When privileged groups decide that something is not their problem, it becomes exceptionally easy to marginalize and dehumanize other people. Dominant groups say, I’m not a woman, we don’t need to protect bodily autonomy. I’m not BIPOC and I’ve never experienced racism, so we don’t need to address racism. I’m not Queer, so why should we recognize same-gender marriage or teach about LGBTQIA+ identities in schools? Of course, dominant groups are rarely that blunt so what they say is more like: Well, if you don’t want to get pregnant then don’t have sex. If you haven’t broken the law, then you don’t need to fear police officers. Well, you can choose to be straight, and God can help.

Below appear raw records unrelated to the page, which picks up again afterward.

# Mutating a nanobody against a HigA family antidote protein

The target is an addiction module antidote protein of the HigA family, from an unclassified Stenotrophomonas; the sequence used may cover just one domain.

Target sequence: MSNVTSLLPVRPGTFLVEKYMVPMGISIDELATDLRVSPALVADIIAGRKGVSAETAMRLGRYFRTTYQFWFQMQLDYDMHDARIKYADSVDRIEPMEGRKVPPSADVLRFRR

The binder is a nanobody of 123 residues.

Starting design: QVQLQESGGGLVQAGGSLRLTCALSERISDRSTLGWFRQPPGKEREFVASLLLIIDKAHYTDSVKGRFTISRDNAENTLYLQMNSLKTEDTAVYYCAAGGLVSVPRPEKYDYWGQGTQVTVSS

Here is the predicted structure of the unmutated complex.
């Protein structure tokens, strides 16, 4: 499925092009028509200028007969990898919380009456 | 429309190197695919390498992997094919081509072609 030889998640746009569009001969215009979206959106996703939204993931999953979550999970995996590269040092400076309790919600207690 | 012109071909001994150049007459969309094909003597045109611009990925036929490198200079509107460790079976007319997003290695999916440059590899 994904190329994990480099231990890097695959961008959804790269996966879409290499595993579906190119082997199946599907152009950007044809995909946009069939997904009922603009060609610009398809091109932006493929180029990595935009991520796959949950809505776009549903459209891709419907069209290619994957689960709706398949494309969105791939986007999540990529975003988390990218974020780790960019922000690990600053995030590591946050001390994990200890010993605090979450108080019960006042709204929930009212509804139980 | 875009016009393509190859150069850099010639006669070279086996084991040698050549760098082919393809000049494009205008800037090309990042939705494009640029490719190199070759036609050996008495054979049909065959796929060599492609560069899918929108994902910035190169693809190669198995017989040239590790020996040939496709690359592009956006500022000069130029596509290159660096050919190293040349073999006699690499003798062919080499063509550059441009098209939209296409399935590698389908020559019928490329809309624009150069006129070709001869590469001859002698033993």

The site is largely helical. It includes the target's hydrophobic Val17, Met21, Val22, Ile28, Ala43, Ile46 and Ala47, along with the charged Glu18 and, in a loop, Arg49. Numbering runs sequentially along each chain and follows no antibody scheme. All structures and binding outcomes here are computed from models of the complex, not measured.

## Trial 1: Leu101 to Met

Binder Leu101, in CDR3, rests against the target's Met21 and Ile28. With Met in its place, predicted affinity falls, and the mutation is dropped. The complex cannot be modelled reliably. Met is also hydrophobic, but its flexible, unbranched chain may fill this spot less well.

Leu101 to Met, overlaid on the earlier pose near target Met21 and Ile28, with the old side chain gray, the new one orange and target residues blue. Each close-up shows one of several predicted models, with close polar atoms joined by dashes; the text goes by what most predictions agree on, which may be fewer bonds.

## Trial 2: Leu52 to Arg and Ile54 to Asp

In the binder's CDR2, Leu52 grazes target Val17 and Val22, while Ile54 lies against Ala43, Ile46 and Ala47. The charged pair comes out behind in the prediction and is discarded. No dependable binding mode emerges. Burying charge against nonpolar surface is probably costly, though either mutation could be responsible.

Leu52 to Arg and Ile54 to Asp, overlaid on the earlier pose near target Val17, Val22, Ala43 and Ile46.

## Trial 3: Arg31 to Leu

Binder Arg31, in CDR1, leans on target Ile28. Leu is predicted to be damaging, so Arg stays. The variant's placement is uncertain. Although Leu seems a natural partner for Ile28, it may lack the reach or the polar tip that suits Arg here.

Compounded over centuries and millennia, these general observations—if it doesn’t apply to me, why does anyone need it—have created institutional structures which are not only built to exclude marginalized people, but are built so that marginalized people fail. Racist policies continue to funnel BIPOC children, particularly Black children, into schools designed by other racist policies to underperform and then into a pipeline through a racist criminal “justice” system to prisons and finally to cycles of poverty and further incarceration. And while Christianity aligning itself with conservative politics may be an innovation of the 20th and 21st centuries, Christianity dominated—read, was one in the same—European politics and government for the better part of the fall of the Roman empire to the French Revolution. During that period of European colonialism, European-conveyed homophobia and heteronormativity gained strong footholds in law around the world.
Where do see the attitude of “not my problem” still showing up in your life and community? How does this legacy impact or not impact you.
Let us pray: God, give us the strength and the resolve to challenge and tear down the systems of oppression which have been built into our systems. Empower us to act. Keep us speaking, acting up, and making good trouble. Don’t give us patience, convict us to action. And, yes, God, if needed help find money for bail. We ask this through your son, our model of a righteous troublemaker. Amen.
Blessings on your week, my friends! Let me know if there is anything I can do for you.